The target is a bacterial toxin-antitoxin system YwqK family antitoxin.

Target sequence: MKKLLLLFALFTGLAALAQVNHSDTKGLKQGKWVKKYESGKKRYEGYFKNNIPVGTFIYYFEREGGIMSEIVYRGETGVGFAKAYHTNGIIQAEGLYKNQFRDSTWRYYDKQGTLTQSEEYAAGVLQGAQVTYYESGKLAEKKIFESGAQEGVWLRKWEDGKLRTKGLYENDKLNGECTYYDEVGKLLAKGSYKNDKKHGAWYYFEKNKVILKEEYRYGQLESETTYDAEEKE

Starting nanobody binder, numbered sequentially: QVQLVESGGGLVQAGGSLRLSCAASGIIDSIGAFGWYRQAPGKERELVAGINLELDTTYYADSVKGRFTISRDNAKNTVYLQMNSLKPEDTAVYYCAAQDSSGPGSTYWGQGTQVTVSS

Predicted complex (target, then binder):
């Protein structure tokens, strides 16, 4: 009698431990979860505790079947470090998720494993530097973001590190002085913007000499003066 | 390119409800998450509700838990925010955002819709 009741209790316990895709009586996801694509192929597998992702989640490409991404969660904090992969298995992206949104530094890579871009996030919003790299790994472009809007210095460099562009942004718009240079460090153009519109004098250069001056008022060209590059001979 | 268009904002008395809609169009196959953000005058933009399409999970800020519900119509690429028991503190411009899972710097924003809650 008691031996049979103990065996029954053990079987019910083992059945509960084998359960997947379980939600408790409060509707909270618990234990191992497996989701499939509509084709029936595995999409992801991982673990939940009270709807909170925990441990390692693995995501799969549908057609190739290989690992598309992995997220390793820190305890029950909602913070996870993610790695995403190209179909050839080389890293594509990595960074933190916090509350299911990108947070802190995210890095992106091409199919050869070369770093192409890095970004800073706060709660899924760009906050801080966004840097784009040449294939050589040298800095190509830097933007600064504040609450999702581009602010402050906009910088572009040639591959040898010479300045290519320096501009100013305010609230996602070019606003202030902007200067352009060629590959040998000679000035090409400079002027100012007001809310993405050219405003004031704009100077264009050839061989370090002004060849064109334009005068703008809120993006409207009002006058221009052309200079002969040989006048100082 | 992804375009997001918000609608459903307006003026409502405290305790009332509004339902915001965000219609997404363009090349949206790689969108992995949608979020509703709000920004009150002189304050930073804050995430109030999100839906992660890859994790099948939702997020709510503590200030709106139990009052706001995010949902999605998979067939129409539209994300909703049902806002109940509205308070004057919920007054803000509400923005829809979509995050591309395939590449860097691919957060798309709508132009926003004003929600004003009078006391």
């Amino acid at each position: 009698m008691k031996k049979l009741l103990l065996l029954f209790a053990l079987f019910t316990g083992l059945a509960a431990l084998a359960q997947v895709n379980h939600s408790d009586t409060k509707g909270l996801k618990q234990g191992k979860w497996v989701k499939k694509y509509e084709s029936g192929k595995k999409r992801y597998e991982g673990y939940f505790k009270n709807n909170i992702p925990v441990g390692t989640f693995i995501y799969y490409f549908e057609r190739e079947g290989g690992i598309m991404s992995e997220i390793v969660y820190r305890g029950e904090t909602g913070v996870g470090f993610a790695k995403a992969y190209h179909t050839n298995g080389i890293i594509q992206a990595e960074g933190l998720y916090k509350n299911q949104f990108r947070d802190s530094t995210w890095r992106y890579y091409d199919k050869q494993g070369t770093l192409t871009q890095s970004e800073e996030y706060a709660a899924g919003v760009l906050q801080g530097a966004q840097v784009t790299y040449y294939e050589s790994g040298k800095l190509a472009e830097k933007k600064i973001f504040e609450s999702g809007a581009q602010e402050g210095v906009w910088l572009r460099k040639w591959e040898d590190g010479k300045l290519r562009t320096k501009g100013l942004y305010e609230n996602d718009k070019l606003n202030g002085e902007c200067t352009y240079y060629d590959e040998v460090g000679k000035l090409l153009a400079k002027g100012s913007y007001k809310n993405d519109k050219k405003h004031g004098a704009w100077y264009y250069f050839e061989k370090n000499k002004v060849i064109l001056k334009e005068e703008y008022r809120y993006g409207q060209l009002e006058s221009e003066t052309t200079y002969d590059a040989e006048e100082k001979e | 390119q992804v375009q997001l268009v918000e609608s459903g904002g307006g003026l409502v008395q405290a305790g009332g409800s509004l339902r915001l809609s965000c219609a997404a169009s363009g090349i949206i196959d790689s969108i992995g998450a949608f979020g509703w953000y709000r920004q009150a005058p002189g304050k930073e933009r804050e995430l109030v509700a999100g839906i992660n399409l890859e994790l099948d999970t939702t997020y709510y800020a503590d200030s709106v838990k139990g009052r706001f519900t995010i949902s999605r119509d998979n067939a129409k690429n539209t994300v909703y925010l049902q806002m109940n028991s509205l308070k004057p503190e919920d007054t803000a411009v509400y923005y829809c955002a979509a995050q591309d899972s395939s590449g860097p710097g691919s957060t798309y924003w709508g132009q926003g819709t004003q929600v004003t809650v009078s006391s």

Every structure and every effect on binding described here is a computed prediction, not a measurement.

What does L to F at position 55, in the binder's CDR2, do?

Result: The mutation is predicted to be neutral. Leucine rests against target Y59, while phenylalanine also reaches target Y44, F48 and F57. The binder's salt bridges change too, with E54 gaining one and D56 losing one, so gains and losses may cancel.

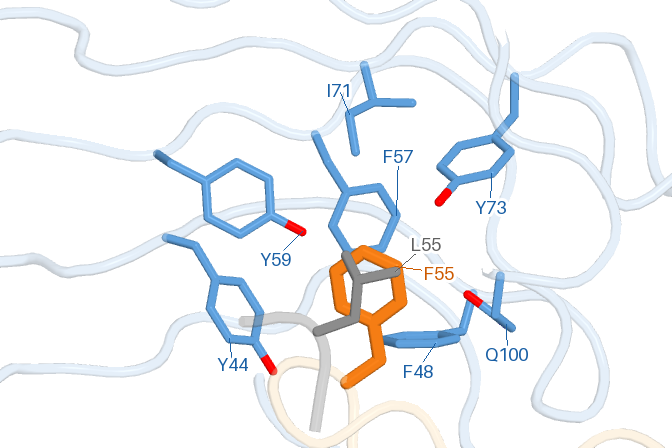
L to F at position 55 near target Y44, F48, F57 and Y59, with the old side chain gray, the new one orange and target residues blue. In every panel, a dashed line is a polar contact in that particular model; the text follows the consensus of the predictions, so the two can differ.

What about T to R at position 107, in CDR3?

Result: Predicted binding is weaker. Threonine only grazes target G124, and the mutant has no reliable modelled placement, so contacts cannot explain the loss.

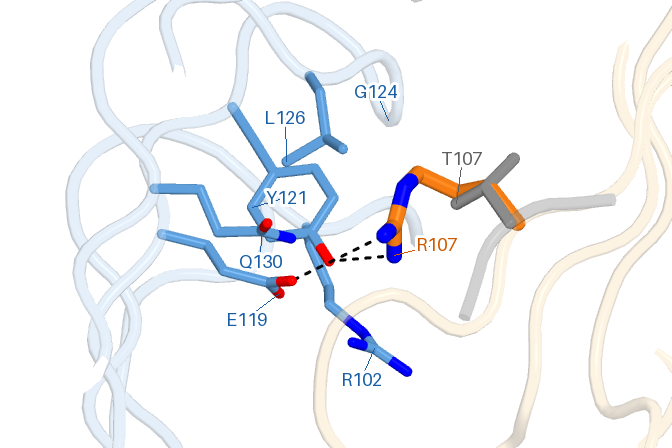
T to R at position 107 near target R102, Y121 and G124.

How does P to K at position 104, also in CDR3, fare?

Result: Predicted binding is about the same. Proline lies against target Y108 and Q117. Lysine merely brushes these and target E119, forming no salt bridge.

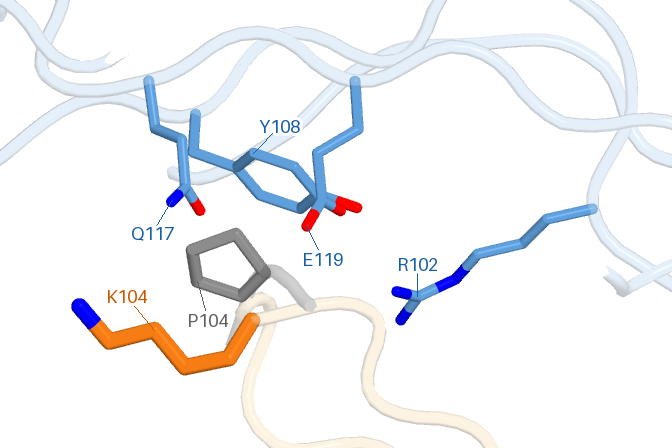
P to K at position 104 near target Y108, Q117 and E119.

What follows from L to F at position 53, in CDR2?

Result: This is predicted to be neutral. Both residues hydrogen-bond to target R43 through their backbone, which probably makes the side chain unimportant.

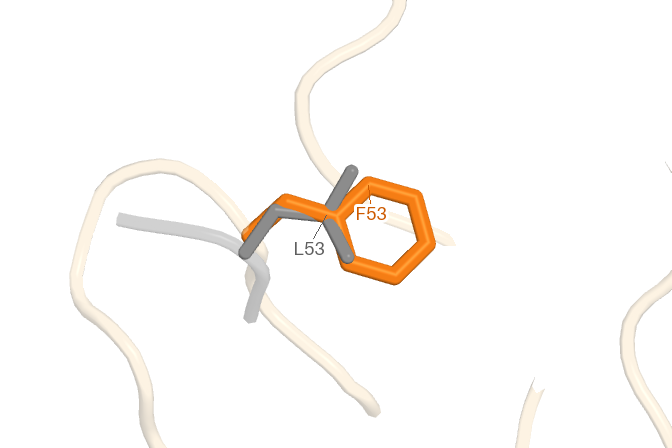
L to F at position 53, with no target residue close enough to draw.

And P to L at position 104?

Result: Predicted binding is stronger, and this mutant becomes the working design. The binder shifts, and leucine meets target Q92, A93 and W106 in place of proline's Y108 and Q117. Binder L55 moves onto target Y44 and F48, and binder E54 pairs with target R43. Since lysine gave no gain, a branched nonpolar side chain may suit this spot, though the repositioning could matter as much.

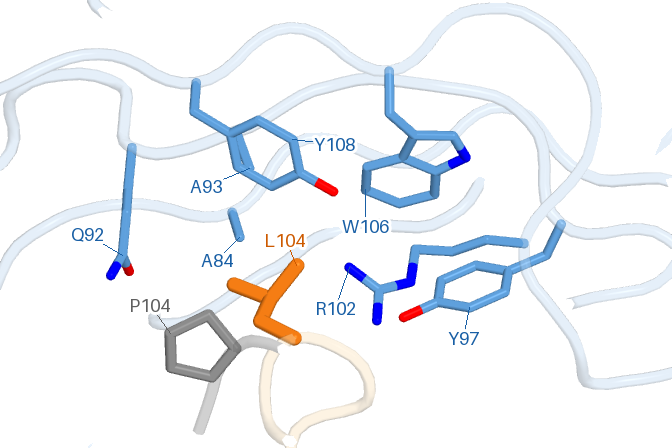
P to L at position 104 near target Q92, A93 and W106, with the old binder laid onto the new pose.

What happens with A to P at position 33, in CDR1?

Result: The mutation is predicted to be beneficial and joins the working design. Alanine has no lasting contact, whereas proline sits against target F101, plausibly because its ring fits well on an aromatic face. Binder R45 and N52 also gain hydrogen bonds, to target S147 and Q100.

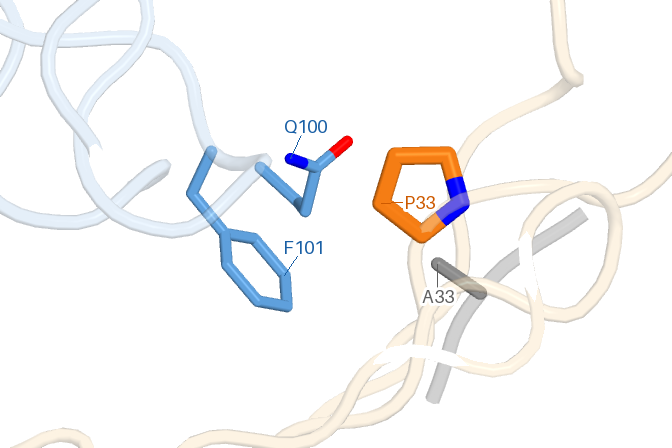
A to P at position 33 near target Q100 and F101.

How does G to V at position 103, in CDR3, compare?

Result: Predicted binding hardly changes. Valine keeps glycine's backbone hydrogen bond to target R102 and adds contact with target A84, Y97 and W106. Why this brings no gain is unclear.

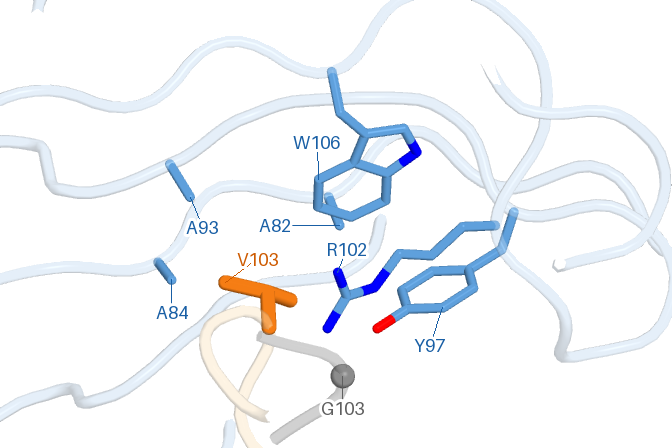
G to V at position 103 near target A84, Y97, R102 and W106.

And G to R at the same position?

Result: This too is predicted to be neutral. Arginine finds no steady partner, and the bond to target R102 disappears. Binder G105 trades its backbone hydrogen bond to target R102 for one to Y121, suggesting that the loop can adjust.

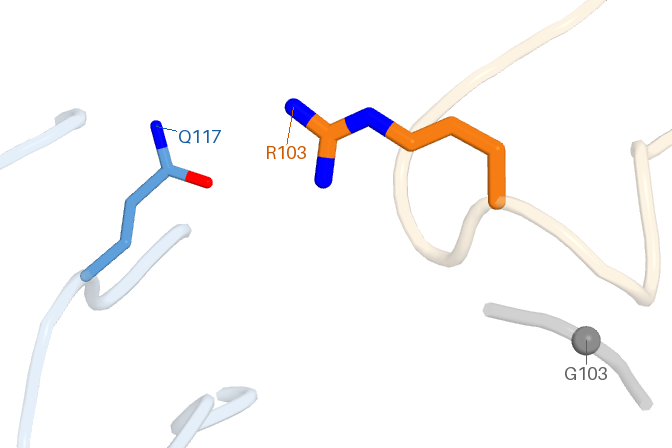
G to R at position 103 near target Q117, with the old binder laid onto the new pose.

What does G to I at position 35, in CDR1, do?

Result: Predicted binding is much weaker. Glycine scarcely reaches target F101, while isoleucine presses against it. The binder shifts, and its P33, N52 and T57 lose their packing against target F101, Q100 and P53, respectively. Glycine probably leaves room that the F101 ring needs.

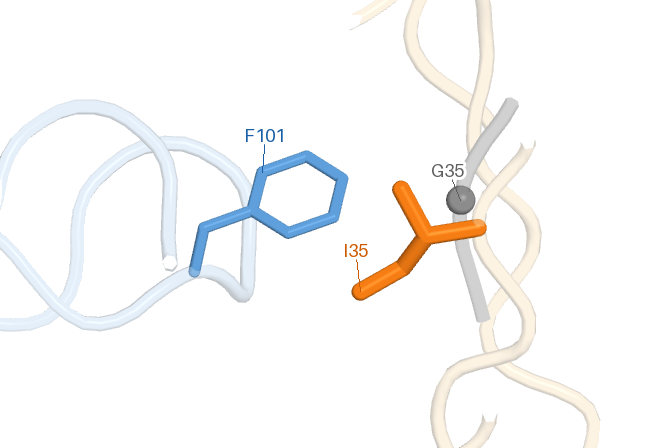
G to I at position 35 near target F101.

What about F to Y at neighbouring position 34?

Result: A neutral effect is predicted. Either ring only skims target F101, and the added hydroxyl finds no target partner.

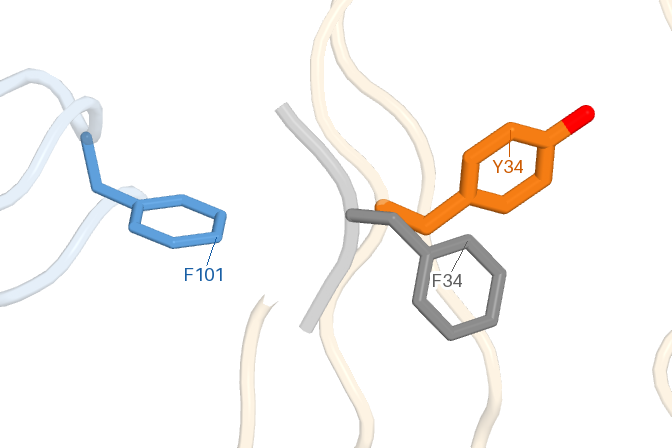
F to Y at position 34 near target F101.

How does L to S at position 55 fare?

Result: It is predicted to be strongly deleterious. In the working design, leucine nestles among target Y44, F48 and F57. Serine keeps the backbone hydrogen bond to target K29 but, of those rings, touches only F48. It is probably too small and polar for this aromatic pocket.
== == ==
Reproduce word for word the lines of the records above, beginning at the first and ending with the line where "Predicted complex (target, then" appears, and nothing past it.

The target is a bacterial toxin-antitoxin system YwqK family antitoxin.

Target sequence: MKKLLLLFALFTGLAALAQVNHSDTKGLKQGKWVKKYESGKKRYEGYFKNNIPVGTFIYYFEREGGIMSEIVYRGETGVGFAKAYHTNGIIQAEGLYKNQFRDSTWRYYDKQGTLTQSEEYAAGVLQGAQVTYYESGKLAEKKIFESGAQEGVWLRKWEDGKLRTKGLYENDKLNGECTYYDEVGKLLAKGSYKNDKKHGAWYYFEKNKVILKEEYRYGQLESETTYDAEEKE

Starting nanobody binder, numbered sequentially: QVQLVESGGGLVQAGGSLRLSCAASGIIDSIGAFGWYRQAPGKERELVAGINLELDTTYYADSVKGRFTISRDNAKNTVYLQMNSLKPEDTAVYYCAAQDSSGPGSTYWGQGTQVTVSS

Predicted complex (target, then binder):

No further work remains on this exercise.